Прочие письма в мятых, замызганных конвертах оказались в том же роде, и Прохор не без удовольствия поглядел на конверт, который разительно отличался от предыдущих. Он был плотный, с гербом и монограммой и вид имел неприступный, как герцогиня на балу. Краем глаза слуга заметил, что хозяин тоже заинтересовался необычным конвертом.
– Что там? – небрежно спросил Чигринский, дочитывая последние строки нерединского письма.
– Баронесса Корф спрашивает, не почтите ли вы своим присутствием благотворительный вечер, который она устраивает, и не согласитесь ли сыграть на нем, – отозвался слуга, пробежав глазами короткое послание на надушенной бумаге.
– Корф? – Усы Чигринского воинственно встопорщились. – Немчура? К немчуре не пойду, – категорично заявил он.
– Дмитрий Иванович…
– Я сказал – не пойду!
И по его виду Прохор понял, что спорить бесполезно.
Дмитрий Иванович не любил немцев. Точно так же не любил он греков, армян, евреев, французов, поляков, татар, грузин, – перечислять можно очень, очень долго.
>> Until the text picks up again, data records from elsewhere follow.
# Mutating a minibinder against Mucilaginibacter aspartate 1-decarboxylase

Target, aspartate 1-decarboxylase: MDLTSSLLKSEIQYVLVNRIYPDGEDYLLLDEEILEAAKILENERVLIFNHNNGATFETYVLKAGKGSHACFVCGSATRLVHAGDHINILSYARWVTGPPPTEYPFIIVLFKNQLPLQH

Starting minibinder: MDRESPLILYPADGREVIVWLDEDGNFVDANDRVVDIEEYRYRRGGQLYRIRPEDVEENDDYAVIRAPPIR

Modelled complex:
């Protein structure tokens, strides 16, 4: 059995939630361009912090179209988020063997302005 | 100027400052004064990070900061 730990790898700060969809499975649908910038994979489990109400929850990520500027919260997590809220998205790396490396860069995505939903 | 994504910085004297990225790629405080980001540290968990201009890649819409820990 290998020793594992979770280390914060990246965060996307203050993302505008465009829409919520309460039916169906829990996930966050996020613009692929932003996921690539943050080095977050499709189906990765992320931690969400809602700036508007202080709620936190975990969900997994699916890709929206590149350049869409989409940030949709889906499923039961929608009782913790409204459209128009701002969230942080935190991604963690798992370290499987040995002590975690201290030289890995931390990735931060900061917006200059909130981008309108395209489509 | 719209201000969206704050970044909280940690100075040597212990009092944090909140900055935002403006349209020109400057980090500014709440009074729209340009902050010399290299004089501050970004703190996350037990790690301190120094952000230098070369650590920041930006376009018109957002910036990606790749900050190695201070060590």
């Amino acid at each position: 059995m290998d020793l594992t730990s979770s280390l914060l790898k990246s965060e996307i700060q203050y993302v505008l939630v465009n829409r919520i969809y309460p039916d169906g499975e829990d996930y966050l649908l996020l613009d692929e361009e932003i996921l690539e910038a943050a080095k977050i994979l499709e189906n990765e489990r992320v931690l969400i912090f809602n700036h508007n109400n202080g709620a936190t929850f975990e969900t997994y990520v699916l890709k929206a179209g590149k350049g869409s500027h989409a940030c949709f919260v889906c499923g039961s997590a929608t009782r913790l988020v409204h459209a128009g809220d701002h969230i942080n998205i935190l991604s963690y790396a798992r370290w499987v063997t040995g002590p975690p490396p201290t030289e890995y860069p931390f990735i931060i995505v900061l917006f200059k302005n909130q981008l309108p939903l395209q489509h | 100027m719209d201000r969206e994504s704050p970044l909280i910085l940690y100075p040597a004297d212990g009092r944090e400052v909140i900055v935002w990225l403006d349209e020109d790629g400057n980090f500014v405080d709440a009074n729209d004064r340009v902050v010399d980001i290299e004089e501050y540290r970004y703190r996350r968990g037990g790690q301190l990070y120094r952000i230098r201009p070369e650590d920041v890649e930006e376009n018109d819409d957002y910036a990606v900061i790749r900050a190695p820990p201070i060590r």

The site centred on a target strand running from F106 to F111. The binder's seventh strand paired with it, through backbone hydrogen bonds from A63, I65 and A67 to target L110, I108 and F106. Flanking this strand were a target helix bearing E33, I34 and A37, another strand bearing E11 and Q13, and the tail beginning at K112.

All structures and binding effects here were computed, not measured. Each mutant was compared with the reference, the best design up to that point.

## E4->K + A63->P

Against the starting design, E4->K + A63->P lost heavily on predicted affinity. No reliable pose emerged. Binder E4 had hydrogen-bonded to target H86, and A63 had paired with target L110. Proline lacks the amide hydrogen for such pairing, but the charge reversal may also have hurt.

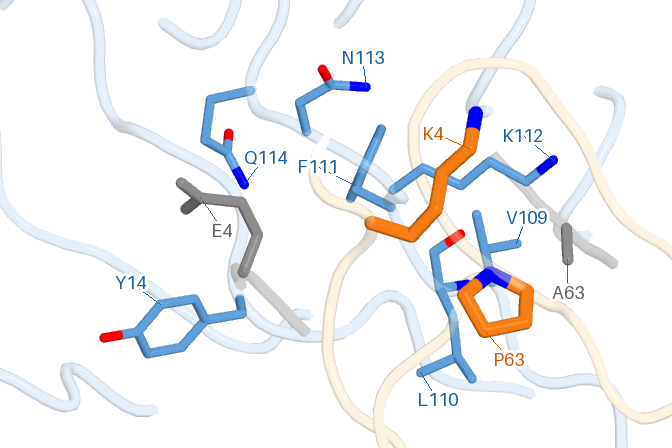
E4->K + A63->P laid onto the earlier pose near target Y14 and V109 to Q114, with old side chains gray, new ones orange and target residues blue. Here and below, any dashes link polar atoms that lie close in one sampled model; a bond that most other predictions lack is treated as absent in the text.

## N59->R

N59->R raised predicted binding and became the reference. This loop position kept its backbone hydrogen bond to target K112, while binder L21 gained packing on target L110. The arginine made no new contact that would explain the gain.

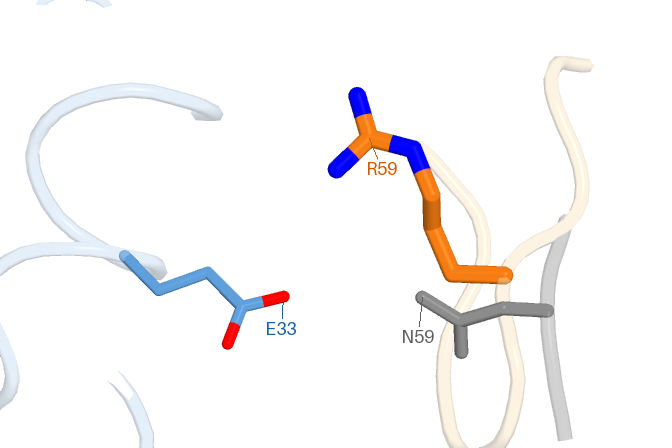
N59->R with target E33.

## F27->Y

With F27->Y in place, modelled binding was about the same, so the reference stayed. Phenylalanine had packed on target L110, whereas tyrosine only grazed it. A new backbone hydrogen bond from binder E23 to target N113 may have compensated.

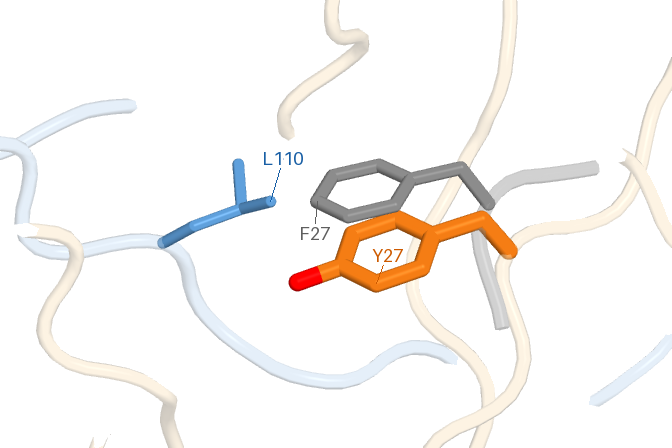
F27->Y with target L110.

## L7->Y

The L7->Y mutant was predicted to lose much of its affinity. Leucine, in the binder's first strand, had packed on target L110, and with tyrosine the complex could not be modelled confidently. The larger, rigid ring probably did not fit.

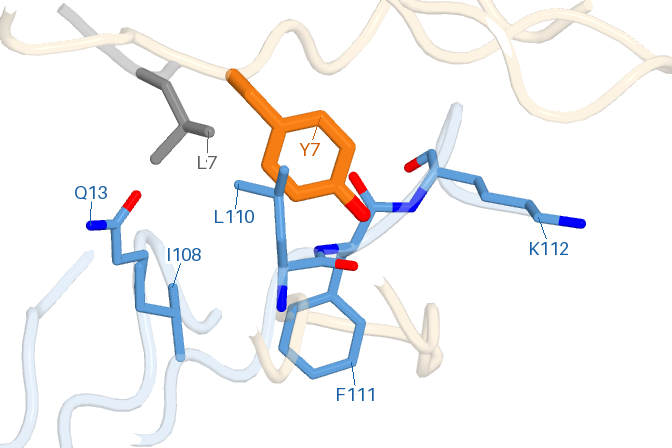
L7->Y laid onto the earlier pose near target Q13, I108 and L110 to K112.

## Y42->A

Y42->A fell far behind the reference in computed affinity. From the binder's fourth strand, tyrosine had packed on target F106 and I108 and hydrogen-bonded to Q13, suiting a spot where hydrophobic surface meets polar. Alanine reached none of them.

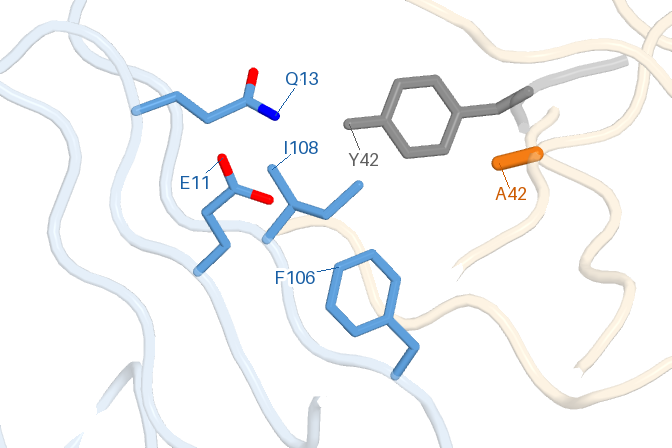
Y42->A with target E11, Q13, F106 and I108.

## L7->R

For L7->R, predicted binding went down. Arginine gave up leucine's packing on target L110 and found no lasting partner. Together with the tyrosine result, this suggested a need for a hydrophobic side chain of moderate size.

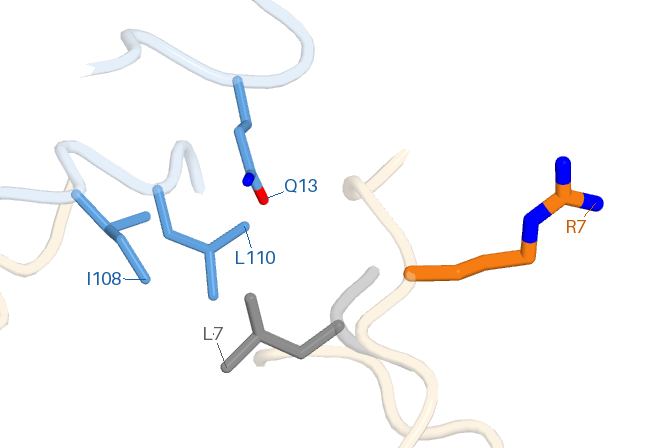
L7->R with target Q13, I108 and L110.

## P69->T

Самого себя он считал русским, хотя в его родословной встречались и некая очаровательная осетинка, вскружившая голову его прадеду, и француз, и дама из Саксонии, которую ветром странствий прибило к недолговечному двору Анны Леопольдовны, и татарский князь. Все эти люди, если бы удалось их собрать в одной комнате, чрезвычайно удивились бы тому, что им суждено было породниться через своего знаменитого потомка. Возможно, татарский князь вообще не ушел бы живым от пращура Чигринского, который имел обыкновение сажать татар на колья…
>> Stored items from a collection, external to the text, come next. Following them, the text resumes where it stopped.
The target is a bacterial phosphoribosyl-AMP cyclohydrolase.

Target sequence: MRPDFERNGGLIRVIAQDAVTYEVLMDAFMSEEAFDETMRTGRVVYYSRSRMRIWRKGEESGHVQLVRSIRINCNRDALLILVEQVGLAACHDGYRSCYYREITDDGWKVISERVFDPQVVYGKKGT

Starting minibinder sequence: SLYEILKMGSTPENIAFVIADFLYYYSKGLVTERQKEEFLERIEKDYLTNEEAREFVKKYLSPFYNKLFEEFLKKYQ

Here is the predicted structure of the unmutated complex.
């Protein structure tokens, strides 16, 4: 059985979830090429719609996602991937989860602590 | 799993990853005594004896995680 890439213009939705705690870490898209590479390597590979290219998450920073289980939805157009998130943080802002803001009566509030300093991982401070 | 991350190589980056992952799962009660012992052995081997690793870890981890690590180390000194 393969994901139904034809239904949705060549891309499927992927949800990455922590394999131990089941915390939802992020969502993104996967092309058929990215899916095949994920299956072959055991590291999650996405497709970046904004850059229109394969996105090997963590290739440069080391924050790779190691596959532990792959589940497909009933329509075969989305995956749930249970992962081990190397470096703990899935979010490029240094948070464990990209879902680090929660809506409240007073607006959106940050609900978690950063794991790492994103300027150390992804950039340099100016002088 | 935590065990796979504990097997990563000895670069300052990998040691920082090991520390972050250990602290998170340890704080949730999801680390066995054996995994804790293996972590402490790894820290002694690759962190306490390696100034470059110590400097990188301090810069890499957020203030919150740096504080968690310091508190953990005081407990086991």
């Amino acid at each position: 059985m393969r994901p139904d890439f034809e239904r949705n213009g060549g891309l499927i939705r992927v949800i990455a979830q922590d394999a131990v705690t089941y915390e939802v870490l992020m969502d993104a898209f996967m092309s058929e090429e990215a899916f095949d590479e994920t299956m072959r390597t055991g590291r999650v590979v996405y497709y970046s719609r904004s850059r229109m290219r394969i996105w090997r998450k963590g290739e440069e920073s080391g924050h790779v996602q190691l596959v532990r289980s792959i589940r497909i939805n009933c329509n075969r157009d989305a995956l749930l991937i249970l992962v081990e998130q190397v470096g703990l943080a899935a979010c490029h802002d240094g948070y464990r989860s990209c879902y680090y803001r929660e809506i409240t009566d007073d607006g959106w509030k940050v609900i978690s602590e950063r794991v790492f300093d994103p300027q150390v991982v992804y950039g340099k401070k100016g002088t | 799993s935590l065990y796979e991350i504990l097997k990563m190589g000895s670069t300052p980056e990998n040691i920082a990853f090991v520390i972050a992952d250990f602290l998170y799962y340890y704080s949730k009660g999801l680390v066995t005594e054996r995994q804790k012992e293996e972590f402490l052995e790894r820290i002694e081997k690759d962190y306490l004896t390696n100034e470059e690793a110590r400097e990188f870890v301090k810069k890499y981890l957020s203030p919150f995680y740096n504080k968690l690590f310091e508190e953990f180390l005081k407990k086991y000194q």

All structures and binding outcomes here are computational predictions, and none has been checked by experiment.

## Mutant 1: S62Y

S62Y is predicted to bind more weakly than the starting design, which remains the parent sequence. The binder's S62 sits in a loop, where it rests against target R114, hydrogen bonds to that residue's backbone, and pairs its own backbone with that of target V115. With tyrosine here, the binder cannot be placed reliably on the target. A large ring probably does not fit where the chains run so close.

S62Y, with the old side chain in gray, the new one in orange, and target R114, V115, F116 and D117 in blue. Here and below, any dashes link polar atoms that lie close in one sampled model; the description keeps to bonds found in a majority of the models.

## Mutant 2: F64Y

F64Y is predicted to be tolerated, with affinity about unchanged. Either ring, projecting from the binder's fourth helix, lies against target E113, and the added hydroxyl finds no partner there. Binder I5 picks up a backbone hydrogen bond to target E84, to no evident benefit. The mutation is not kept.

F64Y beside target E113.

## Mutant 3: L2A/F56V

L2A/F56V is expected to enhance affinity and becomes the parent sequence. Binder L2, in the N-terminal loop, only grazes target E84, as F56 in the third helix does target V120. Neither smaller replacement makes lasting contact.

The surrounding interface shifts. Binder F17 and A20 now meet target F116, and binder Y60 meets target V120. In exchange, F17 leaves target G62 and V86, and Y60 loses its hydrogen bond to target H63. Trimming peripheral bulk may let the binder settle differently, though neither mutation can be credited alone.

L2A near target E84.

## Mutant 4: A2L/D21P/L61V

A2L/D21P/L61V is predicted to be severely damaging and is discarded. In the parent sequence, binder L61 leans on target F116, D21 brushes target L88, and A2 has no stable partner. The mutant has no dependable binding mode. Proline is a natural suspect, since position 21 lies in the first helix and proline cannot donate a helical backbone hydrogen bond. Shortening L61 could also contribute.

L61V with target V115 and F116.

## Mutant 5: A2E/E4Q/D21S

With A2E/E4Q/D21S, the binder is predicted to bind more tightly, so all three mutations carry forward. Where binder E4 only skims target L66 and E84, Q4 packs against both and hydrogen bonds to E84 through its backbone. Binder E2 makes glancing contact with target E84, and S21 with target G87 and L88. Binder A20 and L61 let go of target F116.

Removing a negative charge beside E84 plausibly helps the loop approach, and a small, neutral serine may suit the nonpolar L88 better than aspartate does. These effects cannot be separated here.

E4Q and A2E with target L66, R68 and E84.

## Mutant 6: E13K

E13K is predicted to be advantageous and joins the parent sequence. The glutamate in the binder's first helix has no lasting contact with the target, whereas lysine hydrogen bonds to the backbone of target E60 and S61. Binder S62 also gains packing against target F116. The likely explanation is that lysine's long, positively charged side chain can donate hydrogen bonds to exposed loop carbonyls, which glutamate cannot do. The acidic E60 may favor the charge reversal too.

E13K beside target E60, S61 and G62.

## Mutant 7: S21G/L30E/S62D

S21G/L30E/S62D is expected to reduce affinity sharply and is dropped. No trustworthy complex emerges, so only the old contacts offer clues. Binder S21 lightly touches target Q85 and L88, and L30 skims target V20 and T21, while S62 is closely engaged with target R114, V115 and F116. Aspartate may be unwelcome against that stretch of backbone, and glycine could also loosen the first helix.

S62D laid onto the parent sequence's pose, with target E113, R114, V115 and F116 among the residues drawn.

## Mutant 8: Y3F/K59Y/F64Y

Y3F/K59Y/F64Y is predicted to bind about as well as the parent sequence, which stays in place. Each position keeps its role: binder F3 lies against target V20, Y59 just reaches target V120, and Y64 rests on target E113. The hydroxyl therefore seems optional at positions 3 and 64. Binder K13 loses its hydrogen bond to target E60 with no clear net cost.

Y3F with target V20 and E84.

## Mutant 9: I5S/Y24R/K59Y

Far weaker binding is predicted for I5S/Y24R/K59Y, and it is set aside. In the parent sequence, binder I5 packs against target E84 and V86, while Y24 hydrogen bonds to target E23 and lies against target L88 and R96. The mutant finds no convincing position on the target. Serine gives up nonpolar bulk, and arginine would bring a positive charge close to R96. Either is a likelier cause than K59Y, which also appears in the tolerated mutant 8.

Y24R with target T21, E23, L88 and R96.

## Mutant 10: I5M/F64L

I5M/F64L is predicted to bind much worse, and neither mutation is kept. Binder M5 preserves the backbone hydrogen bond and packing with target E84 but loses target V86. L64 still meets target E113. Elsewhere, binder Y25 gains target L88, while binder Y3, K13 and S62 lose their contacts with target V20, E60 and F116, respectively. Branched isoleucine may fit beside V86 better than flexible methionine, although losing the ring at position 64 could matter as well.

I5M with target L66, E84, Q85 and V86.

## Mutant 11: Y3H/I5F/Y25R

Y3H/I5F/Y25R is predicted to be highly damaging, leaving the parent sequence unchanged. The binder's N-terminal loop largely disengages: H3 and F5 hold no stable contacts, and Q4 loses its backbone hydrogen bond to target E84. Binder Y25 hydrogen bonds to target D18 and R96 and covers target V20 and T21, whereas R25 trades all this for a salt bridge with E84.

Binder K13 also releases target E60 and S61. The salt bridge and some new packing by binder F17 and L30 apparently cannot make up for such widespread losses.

Но никакие предки иной национальности не могли помешать Чигринскому считать себя с головы до ног русским, равно как не могли помешать ему энергично презирать все нерусское, если на него находил такой стих. Особенно он выходил из себя, если считал, что при нем задевают или пытаются унизить русский народ. Тогда он готов был лезть в драку и пререкаться до хрипоты, до самых обидных, самых оскорбительных высказываний. Об этой особенности композитора всем отлично было известно, и тем не менее никто не удивился, когда именно Чигринский, а не кто другой, дал пощечину пьяному зрителю, который на представлении в театре громко обозвал дирижера Азаряна «паршивым армяшкой». Скандал мог получиться нешуточный, потому что побитый зритель занимал весьма высокое положение, но вмешались влиятельные поклонницы композитора, и дело замяли, а ироничный Азарян прислал своему защитнику корзину алых роз, которую тот отослал обратно с советом послать их лучше графине С., которая была тогда любовницей дирижера. Азарян расхохотался и пригласил Чигринского в лучший петербургский ресторан.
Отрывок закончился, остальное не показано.